First factor the numerator and denominator completely. Then cancel the common factors that are multiplied with the whole numerator and denominator. Do not cancel individual terms.

A rational expression is undefined when its denominator is zero. So, Exercise 4.5 clearly assumes that the denominator expressions are not equal to zero before simplification.

Factor the numerator as (p − 2)(p + 2)(p² + 4) and the denominator as (p − 2)². After cancelling one factor p − 2, the simplified form is [(p + 2)(p² + 4)] / (p − 2).

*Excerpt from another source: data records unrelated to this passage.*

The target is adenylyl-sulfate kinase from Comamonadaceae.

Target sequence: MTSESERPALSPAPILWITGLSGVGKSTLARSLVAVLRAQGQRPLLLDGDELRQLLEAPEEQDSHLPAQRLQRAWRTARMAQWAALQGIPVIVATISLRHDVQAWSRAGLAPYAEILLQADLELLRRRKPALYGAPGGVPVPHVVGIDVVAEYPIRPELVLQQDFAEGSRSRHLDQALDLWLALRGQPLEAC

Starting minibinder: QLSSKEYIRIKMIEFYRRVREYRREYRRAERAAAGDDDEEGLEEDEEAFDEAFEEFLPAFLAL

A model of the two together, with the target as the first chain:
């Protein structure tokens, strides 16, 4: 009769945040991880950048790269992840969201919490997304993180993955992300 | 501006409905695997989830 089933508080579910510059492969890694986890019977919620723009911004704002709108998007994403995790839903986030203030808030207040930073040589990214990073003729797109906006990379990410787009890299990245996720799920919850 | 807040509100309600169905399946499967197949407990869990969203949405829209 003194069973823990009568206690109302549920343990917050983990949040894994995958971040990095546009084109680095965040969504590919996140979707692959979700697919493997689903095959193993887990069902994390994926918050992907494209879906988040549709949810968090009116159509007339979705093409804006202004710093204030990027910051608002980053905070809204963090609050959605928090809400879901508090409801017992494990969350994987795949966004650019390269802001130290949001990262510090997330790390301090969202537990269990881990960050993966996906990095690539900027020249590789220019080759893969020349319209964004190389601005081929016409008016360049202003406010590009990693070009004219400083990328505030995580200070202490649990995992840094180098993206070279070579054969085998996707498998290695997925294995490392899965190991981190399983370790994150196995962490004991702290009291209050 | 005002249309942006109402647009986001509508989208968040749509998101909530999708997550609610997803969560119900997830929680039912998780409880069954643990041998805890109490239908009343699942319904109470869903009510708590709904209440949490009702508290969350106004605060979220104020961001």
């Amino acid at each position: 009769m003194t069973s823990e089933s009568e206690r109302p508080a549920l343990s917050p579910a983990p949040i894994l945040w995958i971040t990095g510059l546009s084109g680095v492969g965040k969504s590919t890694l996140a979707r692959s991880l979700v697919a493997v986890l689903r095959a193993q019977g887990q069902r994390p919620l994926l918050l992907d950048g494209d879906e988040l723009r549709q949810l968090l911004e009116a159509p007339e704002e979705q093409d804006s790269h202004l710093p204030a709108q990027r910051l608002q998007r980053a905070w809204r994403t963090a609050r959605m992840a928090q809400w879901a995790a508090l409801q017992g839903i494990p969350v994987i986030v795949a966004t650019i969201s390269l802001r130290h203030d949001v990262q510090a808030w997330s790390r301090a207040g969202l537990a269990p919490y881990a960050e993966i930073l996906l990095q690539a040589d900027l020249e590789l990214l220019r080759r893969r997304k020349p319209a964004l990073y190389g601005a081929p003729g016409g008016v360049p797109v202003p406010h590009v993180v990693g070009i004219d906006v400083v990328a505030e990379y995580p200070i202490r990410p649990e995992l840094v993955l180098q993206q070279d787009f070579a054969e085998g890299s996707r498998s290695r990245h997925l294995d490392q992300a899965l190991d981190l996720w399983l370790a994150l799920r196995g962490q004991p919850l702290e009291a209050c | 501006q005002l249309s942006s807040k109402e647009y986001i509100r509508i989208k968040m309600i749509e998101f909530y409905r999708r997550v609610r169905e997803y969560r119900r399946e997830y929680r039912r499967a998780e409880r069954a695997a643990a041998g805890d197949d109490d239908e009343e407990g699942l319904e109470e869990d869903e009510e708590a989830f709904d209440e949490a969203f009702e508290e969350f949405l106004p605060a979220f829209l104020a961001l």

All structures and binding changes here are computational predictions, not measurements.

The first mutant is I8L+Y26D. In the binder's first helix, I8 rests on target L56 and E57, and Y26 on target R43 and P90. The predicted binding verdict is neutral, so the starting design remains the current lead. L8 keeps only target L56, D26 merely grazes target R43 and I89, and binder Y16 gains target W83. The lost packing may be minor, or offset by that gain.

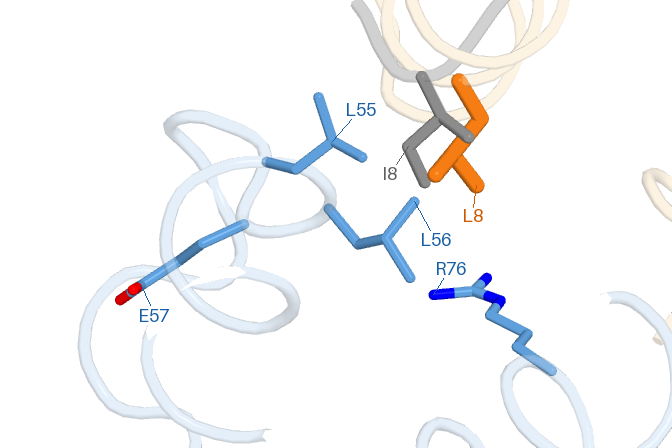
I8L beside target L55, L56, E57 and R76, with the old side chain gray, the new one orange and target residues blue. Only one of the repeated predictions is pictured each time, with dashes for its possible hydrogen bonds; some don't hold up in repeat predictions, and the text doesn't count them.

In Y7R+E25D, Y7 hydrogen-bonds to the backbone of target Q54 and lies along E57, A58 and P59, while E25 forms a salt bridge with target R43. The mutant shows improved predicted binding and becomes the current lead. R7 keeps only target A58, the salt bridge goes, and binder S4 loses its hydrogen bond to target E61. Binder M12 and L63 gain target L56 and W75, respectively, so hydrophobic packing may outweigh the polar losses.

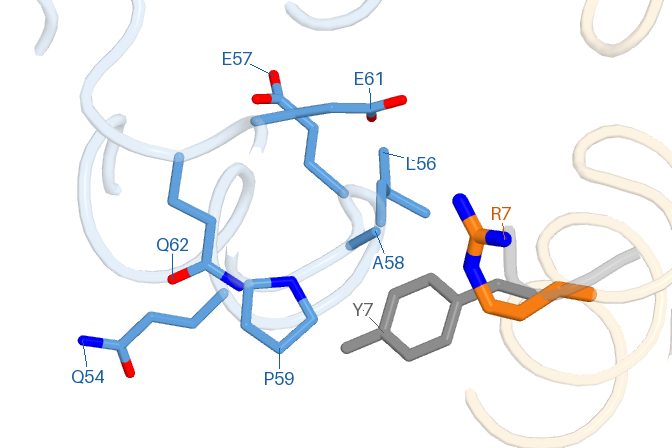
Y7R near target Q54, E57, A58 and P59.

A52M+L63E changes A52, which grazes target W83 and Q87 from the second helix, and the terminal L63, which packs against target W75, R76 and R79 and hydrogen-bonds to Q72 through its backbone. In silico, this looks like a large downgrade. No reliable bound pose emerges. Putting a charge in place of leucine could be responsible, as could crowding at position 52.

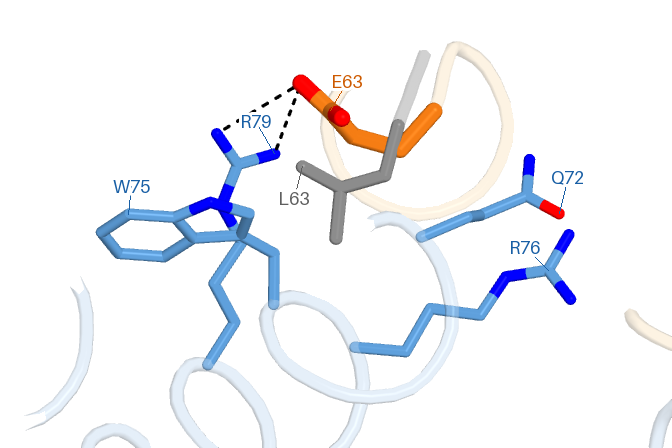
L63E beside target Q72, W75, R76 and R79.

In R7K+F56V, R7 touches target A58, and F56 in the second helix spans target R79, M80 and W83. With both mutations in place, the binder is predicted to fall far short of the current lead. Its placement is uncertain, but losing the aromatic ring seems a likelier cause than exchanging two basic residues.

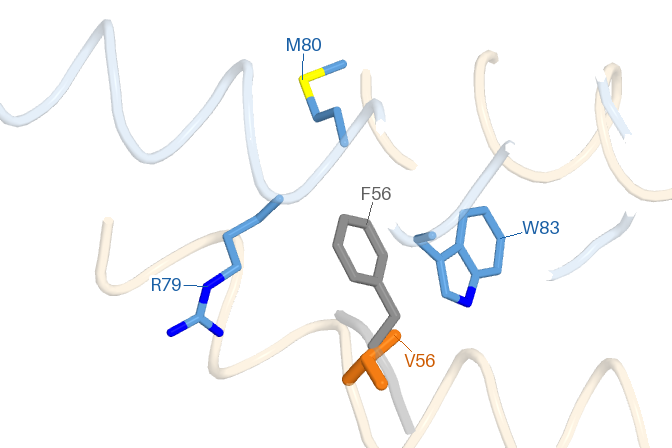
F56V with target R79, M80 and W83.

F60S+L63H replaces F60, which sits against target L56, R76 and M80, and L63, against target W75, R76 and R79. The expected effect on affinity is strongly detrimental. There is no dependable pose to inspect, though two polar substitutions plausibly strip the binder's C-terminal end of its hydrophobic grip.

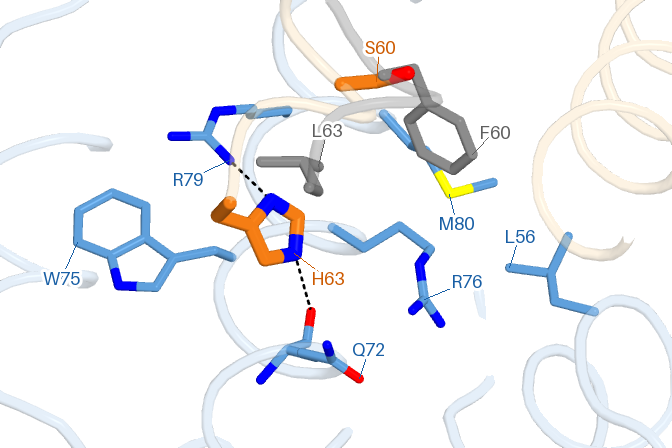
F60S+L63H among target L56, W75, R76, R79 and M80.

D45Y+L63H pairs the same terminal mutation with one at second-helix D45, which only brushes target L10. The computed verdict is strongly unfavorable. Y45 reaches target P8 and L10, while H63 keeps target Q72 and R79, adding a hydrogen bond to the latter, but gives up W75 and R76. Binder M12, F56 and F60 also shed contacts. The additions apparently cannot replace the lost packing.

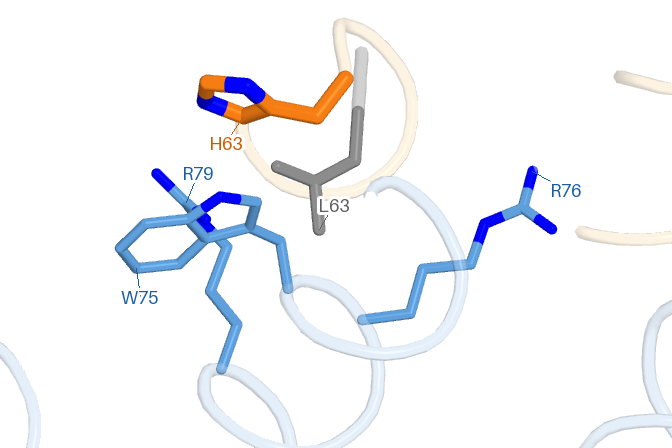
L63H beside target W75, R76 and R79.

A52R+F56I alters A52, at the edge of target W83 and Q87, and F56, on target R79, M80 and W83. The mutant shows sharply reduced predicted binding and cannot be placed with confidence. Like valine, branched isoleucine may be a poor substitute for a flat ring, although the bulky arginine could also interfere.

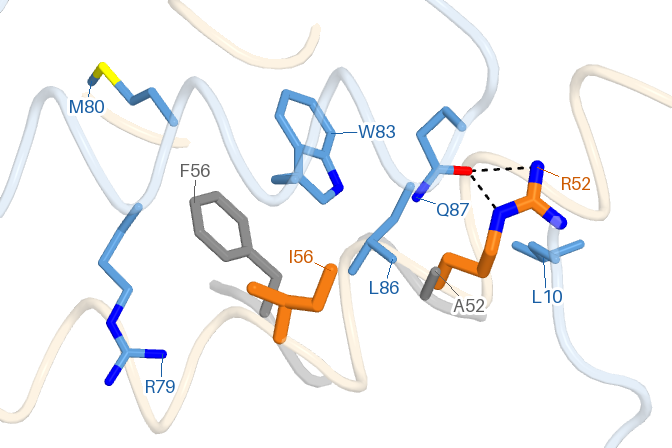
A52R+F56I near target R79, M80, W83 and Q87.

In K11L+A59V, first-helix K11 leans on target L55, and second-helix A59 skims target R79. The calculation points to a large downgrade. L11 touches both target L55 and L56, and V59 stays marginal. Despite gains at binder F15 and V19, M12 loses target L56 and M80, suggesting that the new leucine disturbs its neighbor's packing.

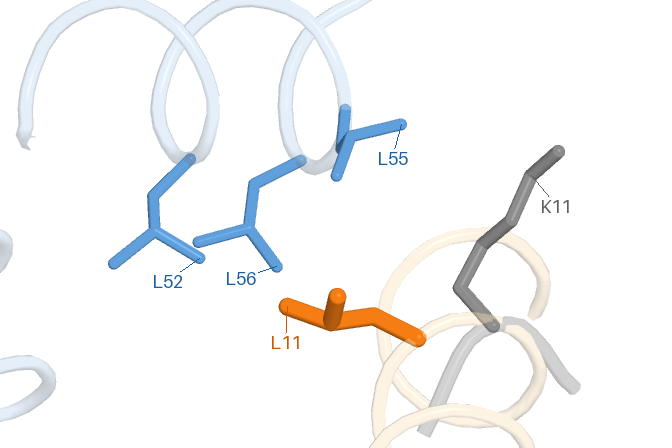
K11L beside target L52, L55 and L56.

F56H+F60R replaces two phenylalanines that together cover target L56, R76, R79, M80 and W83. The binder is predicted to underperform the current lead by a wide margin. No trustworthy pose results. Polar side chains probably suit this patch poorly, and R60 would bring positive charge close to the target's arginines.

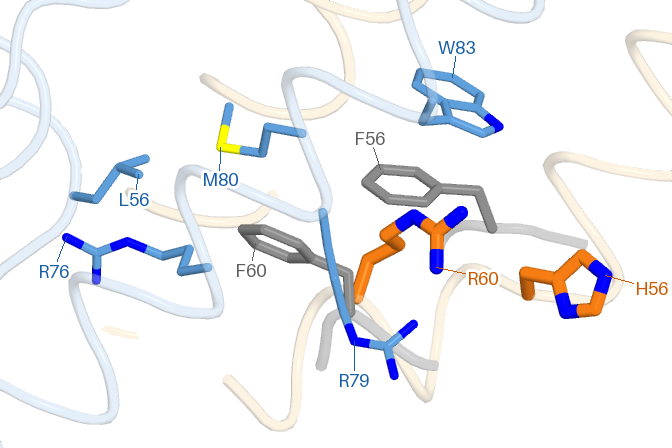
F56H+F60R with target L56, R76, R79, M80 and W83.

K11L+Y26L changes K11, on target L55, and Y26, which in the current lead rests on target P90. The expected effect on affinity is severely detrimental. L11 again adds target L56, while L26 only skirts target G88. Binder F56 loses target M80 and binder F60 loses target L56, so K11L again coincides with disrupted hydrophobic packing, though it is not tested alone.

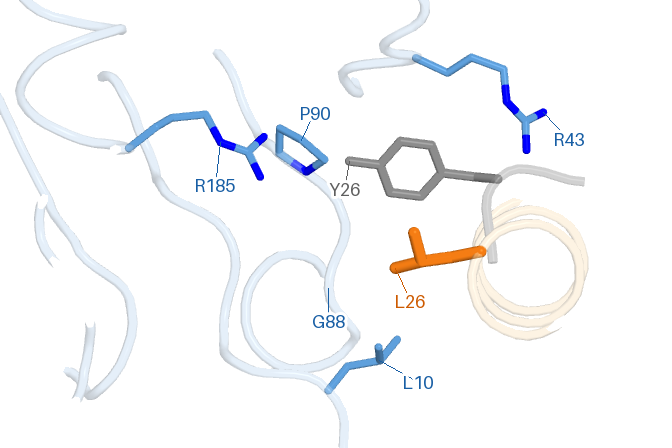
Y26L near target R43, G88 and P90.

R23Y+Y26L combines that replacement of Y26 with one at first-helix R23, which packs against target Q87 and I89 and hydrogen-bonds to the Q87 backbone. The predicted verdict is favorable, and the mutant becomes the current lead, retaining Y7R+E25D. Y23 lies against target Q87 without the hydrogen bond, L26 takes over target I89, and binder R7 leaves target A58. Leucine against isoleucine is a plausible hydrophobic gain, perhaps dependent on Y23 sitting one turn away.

In Question 1(v), the numerator factors are (x + 3)(x − 2)(x − 3)(x − 4), and the denominator has the same factors in a different order. After cancellation, the value is 1.

The main concept is simplifying rational expressions using factorisation. Students use algebraic identities and common factors to reduce algebraic fractions to simpler forms.